§ Task objective:
Go through the records and filter out every line lacking the word "domain"; copy the lines that remain.
━━━━━ Record excerpts ━━━━━
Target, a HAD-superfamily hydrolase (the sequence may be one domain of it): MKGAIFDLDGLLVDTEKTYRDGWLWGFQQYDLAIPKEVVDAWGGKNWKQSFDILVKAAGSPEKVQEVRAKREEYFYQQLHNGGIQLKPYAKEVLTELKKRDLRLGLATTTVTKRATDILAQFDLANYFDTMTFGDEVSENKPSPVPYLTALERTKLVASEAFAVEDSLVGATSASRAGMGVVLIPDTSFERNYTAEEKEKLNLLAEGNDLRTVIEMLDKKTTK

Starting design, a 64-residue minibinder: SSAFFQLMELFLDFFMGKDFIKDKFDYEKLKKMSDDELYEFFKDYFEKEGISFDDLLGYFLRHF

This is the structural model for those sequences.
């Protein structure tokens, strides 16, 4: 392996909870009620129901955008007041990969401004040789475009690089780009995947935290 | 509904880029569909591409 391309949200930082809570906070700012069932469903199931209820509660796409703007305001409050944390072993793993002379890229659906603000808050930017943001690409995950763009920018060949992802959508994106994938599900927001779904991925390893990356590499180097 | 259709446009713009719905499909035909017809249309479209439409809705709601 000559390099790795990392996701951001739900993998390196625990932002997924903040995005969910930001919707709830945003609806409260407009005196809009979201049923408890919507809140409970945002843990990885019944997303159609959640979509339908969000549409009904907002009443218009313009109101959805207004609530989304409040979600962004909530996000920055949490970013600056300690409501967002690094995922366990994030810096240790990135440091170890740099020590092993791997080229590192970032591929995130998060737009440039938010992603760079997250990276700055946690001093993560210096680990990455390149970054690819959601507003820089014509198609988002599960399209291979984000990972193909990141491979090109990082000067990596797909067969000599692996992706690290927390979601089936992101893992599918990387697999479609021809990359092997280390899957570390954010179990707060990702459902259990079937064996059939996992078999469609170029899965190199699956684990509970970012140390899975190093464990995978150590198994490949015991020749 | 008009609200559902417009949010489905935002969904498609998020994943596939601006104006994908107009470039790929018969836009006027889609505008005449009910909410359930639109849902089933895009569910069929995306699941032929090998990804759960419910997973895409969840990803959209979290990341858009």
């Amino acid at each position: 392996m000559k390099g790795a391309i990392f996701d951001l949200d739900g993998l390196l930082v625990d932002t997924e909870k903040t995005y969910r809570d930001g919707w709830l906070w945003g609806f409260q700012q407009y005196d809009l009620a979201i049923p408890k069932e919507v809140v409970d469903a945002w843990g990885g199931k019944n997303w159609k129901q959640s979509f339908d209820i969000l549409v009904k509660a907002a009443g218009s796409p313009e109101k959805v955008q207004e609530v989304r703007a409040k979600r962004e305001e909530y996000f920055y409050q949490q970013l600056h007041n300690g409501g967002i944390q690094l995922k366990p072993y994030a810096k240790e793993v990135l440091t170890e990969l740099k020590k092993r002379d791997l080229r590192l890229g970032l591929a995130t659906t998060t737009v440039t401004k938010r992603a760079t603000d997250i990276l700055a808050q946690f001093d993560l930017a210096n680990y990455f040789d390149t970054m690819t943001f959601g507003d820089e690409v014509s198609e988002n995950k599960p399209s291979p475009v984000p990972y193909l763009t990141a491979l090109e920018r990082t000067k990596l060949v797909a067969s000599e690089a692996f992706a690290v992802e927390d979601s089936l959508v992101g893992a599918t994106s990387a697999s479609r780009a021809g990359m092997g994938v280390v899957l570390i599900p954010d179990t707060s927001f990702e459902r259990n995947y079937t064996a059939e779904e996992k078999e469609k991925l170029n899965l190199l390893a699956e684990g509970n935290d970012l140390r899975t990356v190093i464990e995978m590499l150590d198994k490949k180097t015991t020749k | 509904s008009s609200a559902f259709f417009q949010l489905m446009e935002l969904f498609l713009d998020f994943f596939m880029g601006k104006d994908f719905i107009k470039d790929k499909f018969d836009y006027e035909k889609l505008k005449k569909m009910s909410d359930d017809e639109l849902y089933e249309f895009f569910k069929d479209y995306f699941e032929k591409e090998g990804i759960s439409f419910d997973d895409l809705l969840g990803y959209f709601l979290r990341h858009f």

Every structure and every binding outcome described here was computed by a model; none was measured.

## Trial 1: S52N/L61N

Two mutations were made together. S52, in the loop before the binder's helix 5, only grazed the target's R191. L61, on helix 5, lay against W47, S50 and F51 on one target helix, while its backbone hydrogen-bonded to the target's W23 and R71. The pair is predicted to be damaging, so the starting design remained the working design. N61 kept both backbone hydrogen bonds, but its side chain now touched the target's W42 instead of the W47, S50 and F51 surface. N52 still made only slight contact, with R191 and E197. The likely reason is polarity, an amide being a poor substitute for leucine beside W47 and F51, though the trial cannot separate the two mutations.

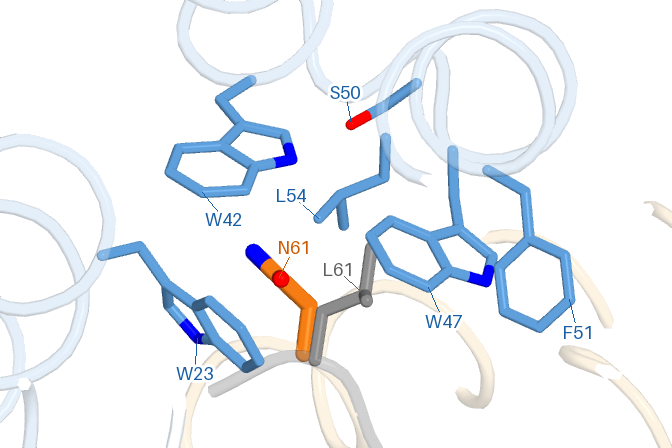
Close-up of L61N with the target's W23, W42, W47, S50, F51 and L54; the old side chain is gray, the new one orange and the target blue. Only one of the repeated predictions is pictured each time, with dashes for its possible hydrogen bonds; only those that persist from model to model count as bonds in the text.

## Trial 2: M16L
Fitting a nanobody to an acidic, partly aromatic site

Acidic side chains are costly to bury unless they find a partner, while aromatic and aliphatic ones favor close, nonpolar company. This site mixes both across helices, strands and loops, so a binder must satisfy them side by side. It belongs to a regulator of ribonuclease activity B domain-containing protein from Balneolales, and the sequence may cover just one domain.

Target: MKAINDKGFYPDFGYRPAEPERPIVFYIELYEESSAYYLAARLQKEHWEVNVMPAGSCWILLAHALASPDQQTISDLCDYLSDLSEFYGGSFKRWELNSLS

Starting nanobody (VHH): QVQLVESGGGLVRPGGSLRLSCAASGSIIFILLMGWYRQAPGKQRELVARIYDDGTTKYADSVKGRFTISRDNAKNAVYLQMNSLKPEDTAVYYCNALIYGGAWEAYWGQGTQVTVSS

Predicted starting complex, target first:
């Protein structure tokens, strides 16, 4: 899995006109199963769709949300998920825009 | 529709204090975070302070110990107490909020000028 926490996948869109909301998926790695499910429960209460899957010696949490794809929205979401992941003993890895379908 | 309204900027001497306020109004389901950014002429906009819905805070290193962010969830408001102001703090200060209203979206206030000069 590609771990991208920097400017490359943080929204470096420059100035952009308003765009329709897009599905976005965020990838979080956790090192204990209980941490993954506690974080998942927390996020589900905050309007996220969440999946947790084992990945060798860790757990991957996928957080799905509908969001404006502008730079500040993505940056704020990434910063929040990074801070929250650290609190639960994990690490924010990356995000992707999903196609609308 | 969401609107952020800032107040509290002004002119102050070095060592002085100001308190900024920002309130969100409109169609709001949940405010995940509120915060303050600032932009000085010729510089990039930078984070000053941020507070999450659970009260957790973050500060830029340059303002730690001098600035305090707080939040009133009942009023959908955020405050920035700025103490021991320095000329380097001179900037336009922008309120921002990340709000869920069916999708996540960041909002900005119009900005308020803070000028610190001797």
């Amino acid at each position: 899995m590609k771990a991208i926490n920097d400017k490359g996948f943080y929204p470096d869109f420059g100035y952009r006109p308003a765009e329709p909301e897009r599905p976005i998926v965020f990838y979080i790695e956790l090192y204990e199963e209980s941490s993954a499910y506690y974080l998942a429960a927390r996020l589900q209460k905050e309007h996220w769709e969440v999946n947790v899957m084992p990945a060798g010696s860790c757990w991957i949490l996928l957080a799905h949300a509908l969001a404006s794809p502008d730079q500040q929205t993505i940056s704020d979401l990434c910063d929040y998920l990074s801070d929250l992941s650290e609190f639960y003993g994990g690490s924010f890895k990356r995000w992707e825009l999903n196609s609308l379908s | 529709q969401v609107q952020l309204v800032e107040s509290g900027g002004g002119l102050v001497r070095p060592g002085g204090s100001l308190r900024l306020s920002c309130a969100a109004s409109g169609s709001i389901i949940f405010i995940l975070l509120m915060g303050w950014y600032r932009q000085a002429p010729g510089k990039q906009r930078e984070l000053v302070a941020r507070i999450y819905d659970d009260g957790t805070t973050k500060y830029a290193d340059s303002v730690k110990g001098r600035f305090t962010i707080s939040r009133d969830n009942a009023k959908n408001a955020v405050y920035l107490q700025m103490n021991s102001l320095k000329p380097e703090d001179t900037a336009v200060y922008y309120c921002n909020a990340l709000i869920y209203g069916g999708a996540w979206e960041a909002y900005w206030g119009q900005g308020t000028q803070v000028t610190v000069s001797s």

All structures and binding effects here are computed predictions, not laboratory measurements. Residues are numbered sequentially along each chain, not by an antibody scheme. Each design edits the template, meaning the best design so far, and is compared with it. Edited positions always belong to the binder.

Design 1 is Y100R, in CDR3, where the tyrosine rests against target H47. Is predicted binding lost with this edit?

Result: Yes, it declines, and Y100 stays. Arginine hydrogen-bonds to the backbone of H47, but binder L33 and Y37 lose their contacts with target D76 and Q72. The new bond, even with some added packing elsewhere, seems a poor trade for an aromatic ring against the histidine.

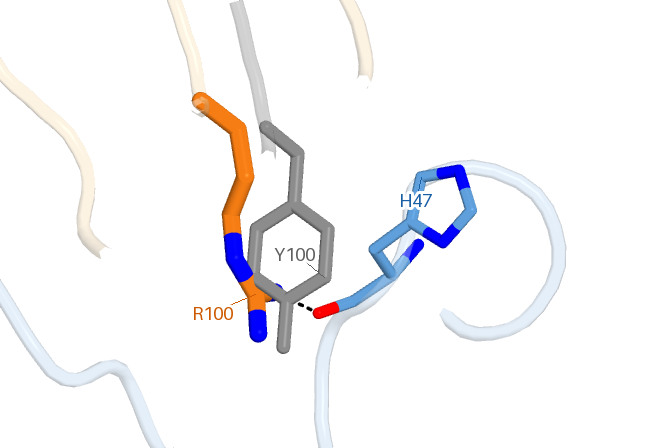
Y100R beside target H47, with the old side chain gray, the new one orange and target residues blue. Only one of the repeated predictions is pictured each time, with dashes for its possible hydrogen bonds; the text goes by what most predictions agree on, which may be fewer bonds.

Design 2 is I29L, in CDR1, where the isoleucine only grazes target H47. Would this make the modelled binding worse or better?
━━━━━
§ The answer:
Target, a HAD-superfamily hydrolase (the sequence may be one domain of it): MKGAIFDLDGLLVDTEKTYRDGWLWGFQQYDLAIPKEVVDAWGGKNWKQSFDILVKAAGSPEKVQEVRAKREEYFYQQLHNGGIQLKPYAKEVLTELKKRDLRLGLATTTVTKRATDILAQFDLANYFDTMTFGDEVSENKPSPVPYLTALERTKLVASEAFAVEDSLVGATSASRAGMGVVLIPDTSFERNYTAEEKEKLNLLAEGNDLRTVIEMLDKKTTK
Acidic side chains are costly to bury unless they find a partner, while aromatic and aliphatic ones favor close, nonpolar company. This site mixes both across helices, strands and loops, so a binder must satisfy them side by side. It belongs to a regulator of ribonuclease activity B domain-containing protein from Balneolales, and the sequence may cover just one domain.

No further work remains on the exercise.